Location
- Wattleton Road Beaconsfield, Buckinghamshire, HP9 1SJ England
- 51°36′10″N 0°38′25″W﻿ / ﻿51.6029°N 0.6404°W

Information
- Type: Academy
- Motto: Discovering the Potential in All
- Department for Education URN: 139367 Tables
- Ofsted: Reports
- Chair of Governors: Jo Fisher
- Headteacher: Caroline Legg
- Staff: 103
- Gender: Co-educational
- Age: 11 to 18
- Enrolment: 870
- Website: www.beaconsfield.school

= Beaconsfield School =

The Beaconsfield School is a co-educational secondary school and sixth form with academy status, located in Beaconsfield, Buckinghamshire, England. The school has approximately 870 pupils.

The most recent Ofsted inspection was on 12 February 2019 where a rating of 'Good' was made for all categories.

In 2006 the Department for Education and Skills (DfES) awarded the school specialist school status as an Arts College specialising in both the performing arts and the visual arts.

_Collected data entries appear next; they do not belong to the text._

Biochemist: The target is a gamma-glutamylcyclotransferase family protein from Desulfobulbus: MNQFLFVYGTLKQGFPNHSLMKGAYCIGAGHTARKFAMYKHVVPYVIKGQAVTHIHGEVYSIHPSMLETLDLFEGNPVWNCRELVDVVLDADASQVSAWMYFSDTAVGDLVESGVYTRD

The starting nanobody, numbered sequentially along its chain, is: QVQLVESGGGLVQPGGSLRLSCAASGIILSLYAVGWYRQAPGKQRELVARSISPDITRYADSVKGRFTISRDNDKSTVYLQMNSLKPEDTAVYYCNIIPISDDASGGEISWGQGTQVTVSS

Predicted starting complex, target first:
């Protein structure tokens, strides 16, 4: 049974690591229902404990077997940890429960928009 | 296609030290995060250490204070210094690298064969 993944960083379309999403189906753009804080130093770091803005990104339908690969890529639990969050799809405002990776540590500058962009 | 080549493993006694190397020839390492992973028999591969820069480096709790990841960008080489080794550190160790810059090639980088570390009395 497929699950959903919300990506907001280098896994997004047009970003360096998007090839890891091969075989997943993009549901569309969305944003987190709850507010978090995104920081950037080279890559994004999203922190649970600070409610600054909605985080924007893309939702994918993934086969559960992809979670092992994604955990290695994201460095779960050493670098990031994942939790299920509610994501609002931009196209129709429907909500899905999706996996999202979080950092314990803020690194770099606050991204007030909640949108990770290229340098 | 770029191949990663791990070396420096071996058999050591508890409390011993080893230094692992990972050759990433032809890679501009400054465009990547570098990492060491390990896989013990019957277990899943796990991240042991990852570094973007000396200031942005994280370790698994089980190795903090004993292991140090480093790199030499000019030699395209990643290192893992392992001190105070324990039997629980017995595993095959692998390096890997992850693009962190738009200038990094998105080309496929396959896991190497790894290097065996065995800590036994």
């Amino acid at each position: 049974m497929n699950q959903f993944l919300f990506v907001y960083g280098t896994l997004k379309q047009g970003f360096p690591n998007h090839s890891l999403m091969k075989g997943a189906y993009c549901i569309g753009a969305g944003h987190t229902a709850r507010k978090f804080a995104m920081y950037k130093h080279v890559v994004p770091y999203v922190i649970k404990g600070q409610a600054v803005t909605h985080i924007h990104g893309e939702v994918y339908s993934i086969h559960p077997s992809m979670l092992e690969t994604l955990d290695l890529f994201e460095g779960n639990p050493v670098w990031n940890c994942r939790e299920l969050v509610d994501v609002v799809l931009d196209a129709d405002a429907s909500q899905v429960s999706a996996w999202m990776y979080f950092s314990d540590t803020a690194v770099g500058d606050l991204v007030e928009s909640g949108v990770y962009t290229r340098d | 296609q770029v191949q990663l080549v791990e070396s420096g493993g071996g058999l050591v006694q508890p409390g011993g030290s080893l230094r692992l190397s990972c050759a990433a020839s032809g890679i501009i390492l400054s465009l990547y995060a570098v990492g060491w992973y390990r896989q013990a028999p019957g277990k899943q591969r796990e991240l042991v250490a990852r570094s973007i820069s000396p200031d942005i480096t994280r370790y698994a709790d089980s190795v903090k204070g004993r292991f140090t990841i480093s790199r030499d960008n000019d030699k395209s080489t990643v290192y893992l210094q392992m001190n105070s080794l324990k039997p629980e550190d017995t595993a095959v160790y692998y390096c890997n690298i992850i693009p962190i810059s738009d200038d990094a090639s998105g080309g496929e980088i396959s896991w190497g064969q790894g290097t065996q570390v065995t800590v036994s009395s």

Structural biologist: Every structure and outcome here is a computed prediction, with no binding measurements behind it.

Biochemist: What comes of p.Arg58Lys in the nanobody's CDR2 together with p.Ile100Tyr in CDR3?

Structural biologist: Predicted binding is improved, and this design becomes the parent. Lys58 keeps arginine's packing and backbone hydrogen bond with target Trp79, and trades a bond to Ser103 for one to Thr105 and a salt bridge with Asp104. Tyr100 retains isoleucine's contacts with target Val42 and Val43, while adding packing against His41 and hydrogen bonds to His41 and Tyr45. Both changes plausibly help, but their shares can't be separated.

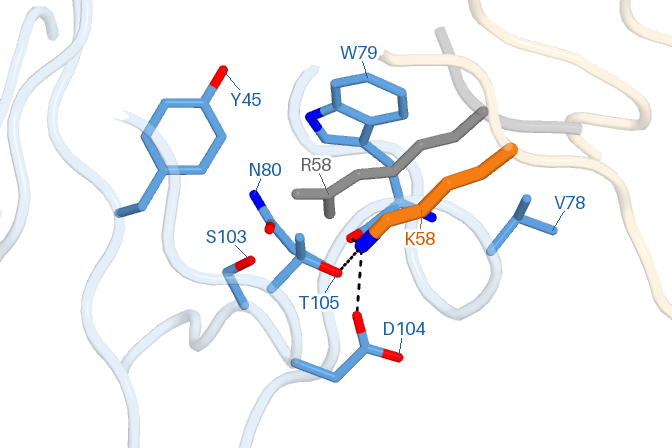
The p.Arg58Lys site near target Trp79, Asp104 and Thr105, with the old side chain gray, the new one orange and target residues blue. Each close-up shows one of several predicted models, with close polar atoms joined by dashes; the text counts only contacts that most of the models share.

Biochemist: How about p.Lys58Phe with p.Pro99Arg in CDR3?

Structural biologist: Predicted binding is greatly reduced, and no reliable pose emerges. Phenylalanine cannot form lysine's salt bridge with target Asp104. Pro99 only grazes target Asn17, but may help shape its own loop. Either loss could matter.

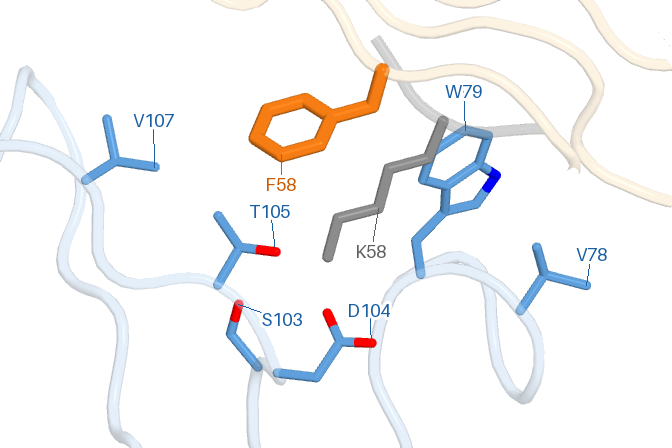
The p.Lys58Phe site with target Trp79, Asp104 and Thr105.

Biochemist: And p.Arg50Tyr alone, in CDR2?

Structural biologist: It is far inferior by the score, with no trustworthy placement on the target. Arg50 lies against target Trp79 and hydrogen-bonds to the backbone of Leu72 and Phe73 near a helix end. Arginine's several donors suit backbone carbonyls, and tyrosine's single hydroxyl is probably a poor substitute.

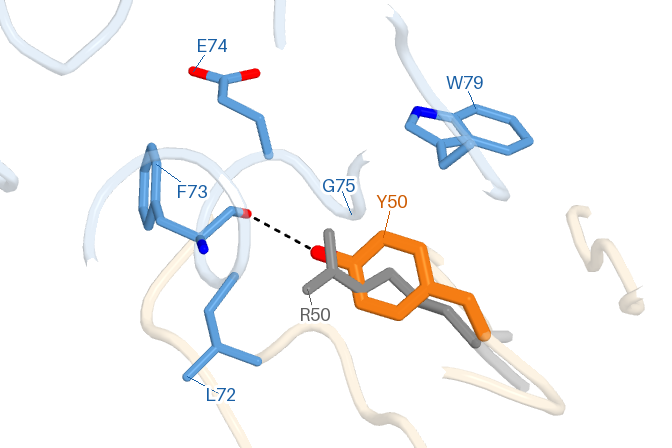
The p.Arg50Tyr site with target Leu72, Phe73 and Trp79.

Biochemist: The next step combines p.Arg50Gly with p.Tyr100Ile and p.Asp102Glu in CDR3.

The Beaconsfield School is one of several Buckinghamshire schools which host mobile phone masts. Contracts between Buckinghamshire County Council and various mobile phone operators generate an income of £145,000 per annum, of which about £59,000 comes from contracts for masts that are installed in schools.

== Academy status ==
The school began its academy consultation on 12 December 2011. It sent letters to parents on that date, detailing plans of discussion about converting to an academy. It held a presentation in the main hall on 25 January 2012 for parents and wider community stakeholders.

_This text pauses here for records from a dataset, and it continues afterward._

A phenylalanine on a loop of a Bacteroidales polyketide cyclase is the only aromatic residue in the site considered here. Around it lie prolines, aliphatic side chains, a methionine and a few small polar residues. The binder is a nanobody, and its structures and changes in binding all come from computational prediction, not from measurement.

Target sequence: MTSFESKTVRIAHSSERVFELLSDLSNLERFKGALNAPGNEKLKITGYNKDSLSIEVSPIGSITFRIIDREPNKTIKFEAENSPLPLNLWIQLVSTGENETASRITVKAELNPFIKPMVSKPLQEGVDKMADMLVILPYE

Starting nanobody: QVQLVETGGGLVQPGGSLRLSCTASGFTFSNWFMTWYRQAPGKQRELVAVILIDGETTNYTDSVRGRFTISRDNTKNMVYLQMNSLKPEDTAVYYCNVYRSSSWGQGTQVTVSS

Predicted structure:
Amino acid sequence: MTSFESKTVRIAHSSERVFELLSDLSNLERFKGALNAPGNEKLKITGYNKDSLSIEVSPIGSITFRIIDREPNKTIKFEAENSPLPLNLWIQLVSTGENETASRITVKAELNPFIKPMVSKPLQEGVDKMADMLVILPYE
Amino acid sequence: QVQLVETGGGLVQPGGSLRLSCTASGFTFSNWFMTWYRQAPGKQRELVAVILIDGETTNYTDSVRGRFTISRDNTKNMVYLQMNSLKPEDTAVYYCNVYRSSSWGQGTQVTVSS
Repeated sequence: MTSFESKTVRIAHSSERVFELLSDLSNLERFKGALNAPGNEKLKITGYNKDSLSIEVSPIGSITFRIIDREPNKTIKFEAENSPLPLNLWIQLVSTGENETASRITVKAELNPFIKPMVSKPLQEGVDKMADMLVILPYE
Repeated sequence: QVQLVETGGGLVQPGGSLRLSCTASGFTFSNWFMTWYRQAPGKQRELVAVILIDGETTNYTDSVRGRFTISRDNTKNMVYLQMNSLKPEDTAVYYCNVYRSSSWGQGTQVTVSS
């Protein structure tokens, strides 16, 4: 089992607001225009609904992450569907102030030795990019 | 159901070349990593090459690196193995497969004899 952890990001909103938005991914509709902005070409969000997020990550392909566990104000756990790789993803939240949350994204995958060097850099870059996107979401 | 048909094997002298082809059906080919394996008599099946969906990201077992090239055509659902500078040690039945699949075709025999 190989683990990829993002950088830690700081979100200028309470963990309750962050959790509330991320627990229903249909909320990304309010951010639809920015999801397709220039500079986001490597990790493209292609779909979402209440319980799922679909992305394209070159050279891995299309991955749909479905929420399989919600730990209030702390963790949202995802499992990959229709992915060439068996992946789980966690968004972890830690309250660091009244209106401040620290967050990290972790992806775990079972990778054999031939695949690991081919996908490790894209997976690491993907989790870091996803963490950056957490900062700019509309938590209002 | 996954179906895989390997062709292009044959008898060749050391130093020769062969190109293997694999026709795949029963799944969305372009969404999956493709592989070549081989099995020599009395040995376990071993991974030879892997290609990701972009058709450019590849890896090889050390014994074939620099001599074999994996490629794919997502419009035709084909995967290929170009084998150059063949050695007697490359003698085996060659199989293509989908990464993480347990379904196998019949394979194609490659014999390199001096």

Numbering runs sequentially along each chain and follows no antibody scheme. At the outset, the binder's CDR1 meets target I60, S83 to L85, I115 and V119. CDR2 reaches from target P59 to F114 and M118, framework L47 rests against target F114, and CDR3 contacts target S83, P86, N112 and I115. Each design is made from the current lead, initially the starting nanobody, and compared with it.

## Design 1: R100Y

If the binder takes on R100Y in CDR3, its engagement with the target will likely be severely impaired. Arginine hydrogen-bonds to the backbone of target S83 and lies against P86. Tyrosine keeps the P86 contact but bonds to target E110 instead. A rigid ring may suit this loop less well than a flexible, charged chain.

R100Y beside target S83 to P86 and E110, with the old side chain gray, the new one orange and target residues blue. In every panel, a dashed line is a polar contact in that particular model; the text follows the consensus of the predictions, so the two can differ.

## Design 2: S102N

The school formally converted to academy status on 1 March 2013.

== Site ==
The school consists of one main block, a sports hall and various buildings that lead off the main building. The site also has a recently built terrapin which houses a local nursery.

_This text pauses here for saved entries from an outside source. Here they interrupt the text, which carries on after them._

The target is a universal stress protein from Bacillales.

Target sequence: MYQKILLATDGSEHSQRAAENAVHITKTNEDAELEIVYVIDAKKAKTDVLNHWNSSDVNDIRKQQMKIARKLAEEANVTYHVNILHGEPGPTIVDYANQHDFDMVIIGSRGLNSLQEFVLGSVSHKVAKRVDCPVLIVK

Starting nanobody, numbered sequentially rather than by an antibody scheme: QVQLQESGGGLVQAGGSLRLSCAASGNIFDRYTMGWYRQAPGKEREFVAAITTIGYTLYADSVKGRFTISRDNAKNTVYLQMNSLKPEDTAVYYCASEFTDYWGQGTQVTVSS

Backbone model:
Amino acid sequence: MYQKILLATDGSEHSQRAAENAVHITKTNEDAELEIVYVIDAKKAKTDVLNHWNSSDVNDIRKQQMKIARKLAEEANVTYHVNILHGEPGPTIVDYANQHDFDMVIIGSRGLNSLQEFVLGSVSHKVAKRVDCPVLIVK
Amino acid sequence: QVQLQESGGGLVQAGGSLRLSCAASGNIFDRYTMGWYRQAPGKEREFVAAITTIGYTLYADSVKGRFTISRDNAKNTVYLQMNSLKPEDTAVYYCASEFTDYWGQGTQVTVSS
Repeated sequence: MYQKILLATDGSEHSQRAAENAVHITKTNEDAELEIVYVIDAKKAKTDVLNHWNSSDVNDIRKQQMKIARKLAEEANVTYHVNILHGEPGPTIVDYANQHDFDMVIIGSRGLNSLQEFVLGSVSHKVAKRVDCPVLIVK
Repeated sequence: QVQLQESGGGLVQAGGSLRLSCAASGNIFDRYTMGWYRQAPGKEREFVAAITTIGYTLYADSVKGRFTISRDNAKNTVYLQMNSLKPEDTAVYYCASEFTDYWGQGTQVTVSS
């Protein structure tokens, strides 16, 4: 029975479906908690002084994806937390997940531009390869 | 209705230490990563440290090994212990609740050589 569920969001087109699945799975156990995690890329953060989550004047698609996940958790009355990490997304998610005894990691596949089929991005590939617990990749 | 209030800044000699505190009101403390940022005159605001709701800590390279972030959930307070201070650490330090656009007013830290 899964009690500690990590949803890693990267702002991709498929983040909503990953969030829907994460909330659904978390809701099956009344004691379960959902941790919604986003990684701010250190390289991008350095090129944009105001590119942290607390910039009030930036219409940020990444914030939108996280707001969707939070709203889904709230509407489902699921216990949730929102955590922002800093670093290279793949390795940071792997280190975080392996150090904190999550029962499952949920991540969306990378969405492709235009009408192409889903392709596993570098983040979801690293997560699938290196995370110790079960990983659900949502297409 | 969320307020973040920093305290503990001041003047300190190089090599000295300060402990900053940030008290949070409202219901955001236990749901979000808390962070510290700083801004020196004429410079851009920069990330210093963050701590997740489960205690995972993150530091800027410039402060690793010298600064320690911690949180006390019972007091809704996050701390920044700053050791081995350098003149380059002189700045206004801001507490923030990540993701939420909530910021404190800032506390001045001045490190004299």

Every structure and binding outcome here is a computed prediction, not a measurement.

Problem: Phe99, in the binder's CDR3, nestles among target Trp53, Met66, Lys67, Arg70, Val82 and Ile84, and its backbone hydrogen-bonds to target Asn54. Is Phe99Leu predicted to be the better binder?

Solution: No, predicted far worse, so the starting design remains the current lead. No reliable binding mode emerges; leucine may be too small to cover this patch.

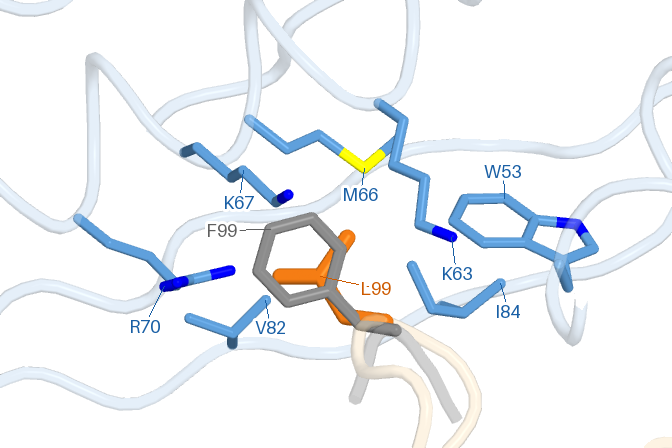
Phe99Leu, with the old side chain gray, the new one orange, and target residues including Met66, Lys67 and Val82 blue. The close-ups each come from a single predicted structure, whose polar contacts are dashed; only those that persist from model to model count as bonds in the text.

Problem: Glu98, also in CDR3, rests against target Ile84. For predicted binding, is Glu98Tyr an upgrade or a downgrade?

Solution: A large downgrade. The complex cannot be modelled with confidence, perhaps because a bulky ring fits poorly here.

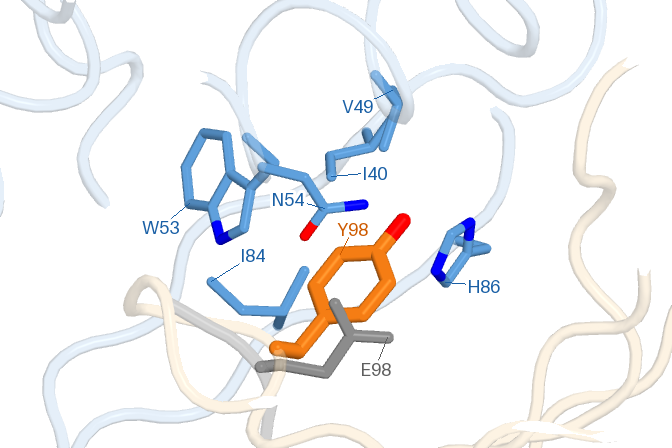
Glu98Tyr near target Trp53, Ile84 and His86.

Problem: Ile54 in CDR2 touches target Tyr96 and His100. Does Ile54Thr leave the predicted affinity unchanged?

The main building is three stories high, the second floor (A floor) has three Science labs, three dedicated Science room, and three Modern Foreign Languages classrooms. It also has access to the Drama studio's balcony.
The first floor (B floor) has one ICT suite, five math classrooms, one media suite fitted with 15 Mac computers, one religious studies classroom, two history classrooms and a large drama studio fitted with electric lighting, a switchboard and a large music system.
The ground floor (C floor) holds the reception, headteachers office, medical room, six English classrooms, and a large locker room.
On the far left staircase (M floor) there are three mezzanine classrooms and an office. This includes a music classroom, an ICT suite, and a business studies classroom.

Leading from the C floor is the technology block (D block) which holds specialist rooms for food technology, textiles, graphic products/design with 25 computers, wood technology and metal works. The D block also includes a sixth form common room, the Learning Resource Center, the library, the music practice rooms, a geography classroom, and an animation suite and two art rooms.

The E block includes the staff room, several staff offices, two geography classrooms, the main school hall, the Hub (canteen), a health and social care classroom, a drama classroom including a recording studio and an exam hall.